Film

  • La Huelga
    Directed by Ken Ehrlich
  • GRANTEE
    Ken Ehrlich
    GRANT YEAR
    2012

La Huelga, production stills, 2012. Courtesy of Ken Ehrlich.

La Huelga is an experimental documentary video that examines a student strike at the largest public University in Mexico (UNAM) in 1999–2000, by juxtaposing participant interviews with a lyrical portrait of the campus architecture. The video highlights the buildings within the central campus, which was declared a UNESCO World Heritage Site in 2007, and designed by Mexican modernists Mario Pani and Enrique del Moral. Juan O' Gorman also created complex mosaics with pre-Hispanic associations on the central library, and José David Alfaro Siqueiros finished famous murals on the administration building. This unique architectural space sets the stage for a series of in-depth interviews with students, authors, activists, and politicians attempting to unravel the complex legacy of Mexico's most contested contemporary student movement.
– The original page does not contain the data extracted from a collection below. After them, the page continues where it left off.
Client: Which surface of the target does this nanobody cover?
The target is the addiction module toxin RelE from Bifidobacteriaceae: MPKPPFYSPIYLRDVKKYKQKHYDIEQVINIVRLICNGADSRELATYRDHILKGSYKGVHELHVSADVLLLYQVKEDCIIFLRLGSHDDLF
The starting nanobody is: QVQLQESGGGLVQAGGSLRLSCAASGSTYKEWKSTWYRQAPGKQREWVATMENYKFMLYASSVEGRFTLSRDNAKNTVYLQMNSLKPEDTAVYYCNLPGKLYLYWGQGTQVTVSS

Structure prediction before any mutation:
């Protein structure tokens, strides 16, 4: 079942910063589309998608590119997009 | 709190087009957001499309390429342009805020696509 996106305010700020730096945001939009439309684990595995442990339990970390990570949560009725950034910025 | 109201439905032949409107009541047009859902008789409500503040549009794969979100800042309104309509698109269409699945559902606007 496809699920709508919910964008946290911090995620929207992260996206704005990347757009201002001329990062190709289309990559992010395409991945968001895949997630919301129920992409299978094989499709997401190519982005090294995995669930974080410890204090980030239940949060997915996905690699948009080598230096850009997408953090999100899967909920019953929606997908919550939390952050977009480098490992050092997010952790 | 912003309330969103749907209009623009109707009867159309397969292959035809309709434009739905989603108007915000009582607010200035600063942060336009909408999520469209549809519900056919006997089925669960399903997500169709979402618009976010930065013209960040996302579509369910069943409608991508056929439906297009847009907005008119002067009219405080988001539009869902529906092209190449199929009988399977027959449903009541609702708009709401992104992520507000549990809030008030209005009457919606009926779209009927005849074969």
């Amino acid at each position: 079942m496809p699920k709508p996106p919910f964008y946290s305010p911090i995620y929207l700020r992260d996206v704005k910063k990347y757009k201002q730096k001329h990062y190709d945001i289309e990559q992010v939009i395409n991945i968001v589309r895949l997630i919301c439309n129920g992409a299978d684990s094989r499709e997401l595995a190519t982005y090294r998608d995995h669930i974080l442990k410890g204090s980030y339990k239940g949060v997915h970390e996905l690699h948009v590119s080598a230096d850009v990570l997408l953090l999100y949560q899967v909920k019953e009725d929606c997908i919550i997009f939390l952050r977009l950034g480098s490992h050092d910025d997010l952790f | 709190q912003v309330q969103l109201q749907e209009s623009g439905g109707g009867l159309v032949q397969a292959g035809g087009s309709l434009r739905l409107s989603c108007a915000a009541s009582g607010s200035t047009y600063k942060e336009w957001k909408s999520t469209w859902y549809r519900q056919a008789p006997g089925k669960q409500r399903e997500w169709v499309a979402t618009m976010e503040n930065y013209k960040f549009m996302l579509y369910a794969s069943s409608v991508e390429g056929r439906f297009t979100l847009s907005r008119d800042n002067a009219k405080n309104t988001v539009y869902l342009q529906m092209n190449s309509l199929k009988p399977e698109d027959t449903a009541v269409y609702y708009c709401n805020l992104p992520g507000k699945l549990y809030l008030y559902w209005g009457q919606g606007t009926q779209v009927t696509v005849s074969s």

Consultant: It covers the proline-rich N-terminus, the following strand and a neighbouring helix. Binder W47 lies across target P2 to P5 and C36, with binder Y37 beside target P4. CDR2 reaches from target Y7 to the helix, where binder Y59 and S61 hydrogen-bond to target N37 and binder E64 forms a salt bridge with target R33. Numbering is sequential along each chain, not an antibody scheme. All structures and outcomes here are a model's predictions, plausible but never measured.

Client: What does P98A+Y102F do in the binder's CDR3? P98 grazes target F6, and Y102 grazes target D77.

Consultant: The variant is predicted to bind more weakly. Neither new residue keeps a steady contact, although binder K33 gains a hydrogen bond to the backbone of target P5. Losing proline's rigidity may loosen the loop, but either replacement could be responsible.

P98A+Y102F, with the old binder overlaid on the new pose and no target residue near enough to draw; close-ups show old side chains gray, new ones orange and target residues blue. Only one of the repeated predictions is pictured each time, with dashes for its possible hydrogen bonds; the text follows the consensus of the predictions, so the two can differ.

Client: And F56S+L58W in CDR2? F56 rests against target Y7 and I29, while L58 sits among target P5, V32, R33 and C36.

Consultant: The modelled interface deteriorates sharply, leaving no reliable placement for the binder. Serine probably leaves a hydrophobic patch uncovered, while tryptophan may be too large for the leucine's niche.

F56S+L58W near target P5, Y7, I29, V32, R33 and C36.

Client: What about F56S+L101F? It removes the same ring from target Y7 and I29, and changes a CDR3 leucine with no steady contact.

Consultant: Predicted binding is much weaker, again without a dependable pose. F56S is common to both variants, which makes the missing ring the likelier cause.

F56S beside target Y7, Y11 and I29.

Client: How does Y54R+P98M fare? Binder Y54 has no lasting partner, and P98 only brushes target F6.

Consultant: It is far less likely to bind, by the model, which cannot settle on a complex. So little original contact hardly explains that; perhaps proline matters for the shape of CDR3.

Ken Ehrlich is an artist and writer whose work focuses on the material, social, and formal dimensions of the built environment. He has exhibited internationally in a variety of media, including video, sculpture, and photography. He is the editor of Art, Architecture, Pedagogy: Experiments in Learning (viralnet.net, 2010), and coeditor (with Brandon LaBelle) of Surface Tension: Problematics of Site (2003); Surface Tension: Supplement, No. 1 (2006); and What Remains Of A Building Divided Into Equal Parts And Distributed for Reconfiguration: Surface Tension, No. 2 (2009), published by Errant Bodies Press. He currently teaches in the Department of Critical Studies at CalArts and in the Department of Art at the University of California, Riverside.